- _Saved data entries_:
►

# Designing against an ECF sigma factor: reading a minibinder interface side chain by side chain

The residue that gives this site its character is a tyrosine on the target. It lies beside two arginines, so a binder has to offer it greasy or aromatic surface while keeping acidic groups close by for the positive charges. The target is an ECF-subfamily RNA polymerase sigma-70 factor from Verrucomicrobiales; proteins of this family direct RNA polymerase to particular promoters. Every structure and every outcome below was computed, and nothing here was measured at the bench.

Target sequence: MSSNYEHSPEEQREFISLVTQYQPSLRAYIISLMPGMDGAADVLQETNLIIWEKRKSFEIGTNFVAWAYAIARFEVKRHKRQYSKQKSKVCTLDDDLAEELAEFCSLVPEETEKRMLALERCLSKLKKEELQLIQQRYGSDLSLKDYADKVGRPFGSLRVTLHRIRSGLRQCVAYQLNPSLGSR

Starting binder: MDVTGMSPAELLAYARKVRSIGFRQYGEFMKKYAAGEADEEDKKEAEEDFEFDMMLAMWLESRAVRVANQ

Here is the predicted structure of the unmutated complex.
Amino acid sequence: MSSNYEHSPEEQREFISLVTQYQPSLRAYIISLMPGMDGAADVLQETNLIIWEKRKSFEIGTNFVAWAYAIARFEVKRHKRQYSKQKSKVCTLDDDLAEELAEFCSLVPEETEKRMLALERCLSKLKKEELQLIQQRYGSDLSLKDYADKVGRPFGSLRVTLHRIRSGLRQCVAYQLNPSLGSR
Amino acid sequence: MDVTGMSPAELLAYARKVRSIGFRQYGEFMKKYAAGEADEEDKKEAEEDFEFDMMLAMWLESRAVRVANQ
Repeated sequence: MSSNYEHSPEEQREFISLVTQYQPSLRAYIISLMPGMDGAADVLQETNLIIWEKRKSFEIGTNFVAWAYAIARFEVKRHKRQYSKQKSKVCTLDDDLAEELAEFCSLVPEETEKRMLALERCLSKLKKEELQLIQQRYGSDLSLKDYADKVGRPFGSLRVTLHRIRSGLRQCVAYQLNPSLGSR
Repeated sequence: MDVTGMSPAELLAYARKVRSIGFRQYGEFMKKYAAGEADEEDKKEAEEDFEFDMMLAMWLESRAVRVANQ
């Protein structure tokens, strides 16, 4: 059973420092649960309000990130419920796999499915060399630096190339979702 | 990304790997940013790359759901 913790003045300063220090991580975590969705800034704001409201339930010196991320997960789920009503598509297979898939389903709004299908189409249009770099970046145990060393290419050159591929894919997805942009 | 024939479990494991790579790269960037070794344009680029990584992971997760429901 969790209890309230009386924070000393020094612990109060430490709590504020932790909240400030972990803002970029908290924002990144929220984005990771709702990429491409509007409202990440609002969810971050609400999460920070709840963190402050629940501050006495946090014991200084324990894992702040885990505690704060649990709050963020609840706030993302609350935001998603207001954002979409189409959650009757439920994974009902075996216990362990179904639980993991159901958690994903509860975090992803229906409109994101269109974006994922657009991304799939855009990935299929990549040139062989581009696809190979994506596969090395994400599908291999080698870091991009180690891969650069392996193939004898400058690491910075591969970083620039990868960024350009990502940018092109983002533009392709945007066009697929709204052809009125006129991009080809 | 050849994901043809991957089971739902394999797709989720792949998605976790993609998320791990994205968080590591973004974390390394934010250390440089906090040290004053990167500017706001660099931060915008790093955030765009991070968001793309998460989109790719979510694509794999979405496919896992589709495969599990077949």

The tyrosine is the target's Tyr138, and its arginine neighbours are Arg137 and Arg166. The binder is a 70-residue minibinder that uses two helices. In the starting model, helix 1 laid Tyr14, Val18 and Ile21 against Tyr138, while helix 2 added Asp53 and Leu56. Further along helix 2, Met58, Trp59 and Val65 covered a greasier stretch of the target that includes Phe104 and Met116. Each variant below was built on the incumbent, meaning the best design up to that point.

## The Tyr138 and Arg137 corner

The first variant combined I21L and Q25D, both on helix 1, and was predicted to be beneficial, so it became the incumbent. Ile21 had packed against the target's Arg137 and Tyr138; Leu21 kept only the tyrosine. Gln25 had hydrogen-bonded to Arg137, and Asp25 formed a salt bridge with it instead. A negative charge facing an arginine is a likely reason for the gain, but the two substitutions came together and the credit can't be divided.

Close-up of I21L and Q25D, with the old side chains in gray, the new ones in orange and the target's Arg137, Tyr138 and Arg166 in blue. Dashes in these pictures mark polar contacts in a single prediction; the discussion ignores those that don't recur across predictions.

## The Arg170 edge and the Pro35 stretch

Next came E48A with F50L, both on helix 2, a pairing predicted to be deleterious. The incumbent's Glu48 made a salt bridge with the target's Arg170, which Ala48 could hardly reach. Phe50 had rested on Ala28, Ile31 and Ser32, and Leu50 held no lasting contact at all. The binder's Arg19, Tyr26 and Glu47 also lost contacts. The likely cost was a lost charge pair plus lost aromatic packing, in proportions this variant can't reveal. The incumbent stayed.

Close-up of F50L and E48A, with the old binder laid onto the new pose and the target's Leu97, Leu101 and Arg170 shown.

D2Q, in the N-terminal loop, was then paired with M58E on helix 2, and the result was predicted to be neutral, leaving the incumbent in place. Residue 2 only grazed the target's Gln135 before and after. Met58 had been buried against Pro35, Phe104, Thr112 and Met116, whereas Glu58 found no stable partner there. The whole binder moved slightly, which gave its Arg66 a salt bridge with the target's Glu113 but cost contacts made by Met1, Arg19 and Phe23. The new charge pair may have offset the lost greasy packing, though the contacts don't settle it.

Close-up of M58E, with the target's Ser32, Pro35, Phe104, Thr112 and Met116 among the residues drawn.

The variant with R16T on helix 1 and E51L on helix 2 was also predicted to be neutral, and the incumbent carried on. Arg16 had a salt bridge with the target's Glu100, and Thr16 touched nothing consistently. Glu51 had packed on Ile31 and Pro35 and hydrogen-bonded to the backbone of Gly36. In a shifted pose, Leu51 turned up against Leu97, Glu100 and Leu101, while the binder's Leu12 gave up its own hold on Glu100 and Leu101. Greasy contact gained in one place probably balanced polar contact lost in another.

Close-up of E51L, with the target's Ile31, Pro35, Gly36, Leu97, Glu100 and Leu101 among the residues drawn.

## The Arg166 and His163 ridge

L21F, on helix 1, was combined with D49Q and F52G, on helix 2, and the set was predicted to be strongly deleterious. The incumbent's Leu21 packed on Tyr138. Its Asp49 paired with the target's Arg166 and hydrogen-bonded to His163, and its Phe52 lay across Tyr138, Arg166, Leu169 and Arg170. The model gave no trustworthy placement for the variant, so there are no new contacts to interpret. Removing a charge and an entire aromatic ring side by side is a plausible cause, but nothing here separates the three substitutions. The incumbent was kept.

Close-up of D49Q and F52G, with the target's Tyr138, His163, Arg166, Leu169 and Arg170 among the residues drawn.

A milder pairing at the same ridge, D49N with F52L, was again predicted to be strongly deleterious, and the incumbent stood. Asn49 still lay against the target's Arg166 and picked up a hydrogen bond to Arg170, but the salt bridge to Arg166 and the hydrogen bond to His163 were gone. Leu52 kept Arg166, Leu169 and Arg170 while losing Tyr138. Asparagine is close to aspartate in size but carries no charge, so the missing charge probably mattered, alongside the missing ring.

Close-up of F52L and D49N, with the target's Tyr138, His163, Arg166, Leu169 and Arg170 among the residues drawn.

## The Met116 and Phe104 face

◄

- _Brief_: Word for word, restate the lines above from the line containing "Close-up of I21L" through the line containing "Close-up of M58E, with", with both included and nothing else.

- _Completed task_:
Close-up of I21L and Q25D, with the old side chains in gray, the new ones in orange and the target's Arg137, Tyr138 and Arg166 in blue. Dashes in these pictures mark polar contacts in a single prediction; the discussion ignores those that don't recur across predictions.

## The Arg170 edge and the Pro35 stretch

Next came E48A with F50L, both on helix 2, a pairing predicted to be deleterious. The incumbent's Glu48 made a salt bridge with the target's Arg170, which Ala48 could hardly reach. Phe50 had rested on Ala28, Ile31 and Ser32, and Leu50 held no lasting contact at all. The binder's Arg19, Tyr26 and Glu47 also lost contacts. The likely cost was a lost charge pair plus lost aromatic packing, in proportions this variant can't reveal. The incumbent stayed.

Close-up of F50L and E48A, with the old binder laid onto the new pose and the target's Leu97, Leu101 and Arg170 shown.

D2Q, in the N-terminal loop, was then paired with M58E on helix 2, and the result was predicted to be neutral, leaving the incumbent in place. Residue 2 only grazed the target's Gln135 before and after. Met58 had been buried against Pro35, Phe104, Thr112 and Met116, whereas Glu58 found no stable partner there. The whole binder moved slightly, which gave its Arg66 a salt bridge with the target's Glu113 but cost contacts made by Met1, Arg19 and Phe23. The new charge pair may have offset the lost greasy packing, though the contacts don't settle it.

Close-up of M58E, with the target's Ser32, Pro35, Phe104, Thr112 and Met116 among the residues drawn.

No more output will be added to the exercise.